What you need to do
While reading the listing below, count how many lines hold the word "MDAIQLLKRDHDQFRALLEKLEETSDRAIKARSALFHSLKAELVAHETIEEEILYPTMAEHRSAEDIVAHSYEEHHVIDVLLDELETLSFEDEAWSAKAHVLKENLEHHLEDEEEDLFPKALRLLSAEERADLGDEMEERQDEVLEAAVAHPHARVDKPR", and answer with the number only.

▼

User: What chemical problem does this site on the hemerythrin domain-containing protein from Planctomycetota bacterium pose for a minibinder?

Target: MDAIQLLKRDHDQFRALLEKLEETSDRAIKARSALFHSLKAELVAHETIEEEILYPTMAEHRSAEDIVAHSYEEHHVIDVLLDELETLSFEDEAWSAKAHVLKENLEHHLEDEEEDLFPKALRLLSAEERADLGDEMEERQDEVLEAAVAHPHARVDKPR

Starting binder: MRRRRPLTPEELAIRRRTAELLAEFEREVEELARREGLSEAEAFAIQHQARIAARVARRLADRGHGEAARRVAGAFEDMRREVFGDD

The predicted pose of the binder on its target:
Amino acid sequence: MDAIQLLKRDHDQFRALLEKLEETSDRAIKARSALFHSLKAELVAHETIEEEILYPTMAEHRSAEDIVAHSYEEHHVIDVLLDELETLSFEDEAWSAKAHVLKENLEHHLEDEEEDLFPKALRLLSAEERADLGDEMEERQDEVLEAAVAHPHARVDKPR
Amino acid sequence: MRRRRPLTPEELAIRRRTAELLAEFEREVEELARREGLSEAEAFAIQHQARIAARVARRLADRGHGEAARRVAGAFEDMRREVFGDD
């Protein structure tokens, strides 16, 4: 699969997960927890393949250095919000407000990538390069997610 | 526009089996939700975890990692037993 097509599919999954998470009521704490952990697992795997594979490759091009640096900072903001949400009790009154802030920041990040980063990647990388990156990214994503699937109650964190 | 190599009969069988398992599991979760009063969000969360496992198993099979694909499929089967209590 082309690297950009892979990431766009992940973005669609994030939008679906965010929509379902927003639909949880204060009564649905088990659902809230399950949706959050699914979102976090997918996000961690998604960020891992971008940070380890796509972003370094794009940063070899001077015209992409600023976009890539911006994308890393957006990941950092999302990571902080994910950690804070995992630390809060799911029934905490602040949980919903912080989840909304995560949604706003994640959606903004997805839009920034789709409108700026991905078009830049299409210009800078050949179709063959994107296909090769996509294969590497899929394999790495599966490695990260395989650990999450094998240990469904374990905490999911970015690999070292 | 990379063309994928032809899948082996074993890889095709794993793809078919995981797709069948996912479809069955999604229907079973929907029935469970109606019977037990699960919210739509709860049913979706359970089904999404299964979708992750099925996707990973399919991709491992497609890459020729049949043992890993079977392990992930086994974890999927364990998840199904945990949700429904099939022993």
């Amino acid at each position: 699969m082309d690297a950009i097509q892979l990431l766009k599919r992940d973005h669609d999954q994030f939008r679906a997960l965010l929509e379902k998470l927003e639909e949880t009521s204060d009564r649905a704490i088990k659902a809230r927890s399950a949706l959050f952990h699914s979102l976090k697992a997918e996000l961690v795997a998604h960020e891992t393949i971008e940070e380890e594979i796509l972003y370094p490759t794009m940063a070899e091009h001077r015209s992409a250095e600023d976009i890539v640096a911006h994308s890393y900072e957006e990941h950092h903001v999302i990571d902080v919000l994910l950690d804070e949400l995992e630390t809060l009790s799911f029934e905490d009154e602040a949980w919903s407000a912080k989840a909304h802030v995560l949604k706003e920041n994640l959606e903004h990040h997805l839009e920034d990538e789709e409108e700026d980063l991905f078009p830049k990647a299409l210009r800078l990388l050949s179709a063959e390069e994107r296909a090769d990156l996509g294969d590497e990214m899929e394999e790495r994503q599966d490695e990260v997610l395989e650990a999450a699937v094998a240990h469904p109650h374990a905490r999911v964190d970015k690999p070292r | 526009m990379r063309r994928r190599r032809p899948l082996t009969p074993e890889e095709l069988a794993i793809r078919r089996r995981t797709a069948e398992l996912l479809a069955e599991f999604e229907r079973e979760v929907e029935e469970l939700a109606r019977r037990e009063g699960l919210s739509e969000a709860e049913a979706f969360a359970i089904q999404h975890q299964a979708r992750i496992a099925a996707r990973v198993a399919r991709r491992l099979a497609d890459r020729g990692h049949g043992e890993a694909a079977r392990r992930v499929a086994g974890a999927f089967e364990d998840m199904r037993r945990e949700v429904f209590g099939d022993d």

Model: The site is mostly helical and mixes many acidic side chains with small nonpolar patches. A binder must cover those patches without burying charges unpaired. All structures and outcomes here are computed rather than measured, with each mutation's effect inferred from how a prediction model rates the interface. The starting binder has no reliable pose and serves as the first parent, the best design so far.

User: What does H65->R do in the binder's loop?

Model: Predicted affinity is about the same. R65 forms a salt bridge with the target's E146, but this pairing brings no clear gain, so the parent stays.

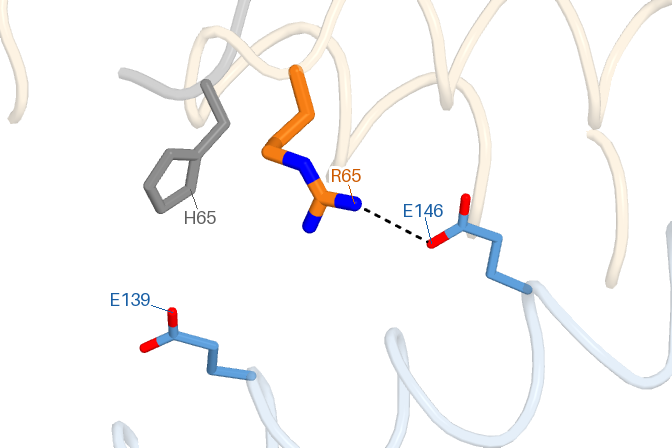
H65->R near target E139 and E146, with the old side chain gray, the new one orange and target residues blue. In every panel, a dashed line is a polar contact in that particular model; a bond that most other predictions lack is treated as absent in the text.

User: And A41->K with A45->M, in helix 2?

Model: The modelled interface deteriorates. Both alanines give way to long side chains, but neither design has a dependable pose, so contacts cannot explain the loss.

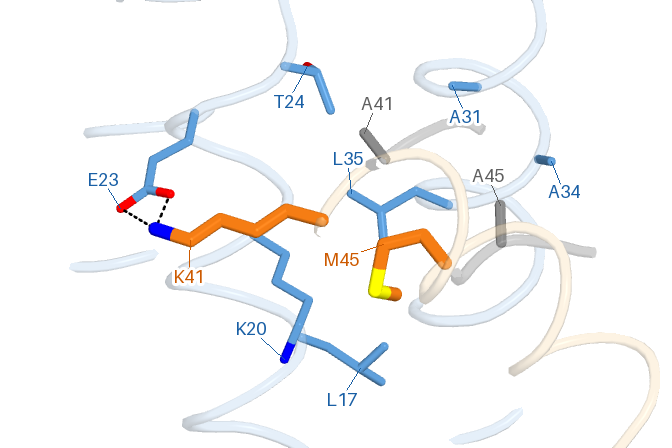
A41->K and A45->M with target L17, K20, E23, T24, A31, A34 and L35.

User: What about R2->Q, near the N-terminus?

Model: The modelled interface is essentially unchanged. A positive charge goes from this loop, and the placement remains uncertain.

▲

Solution to this exercise
2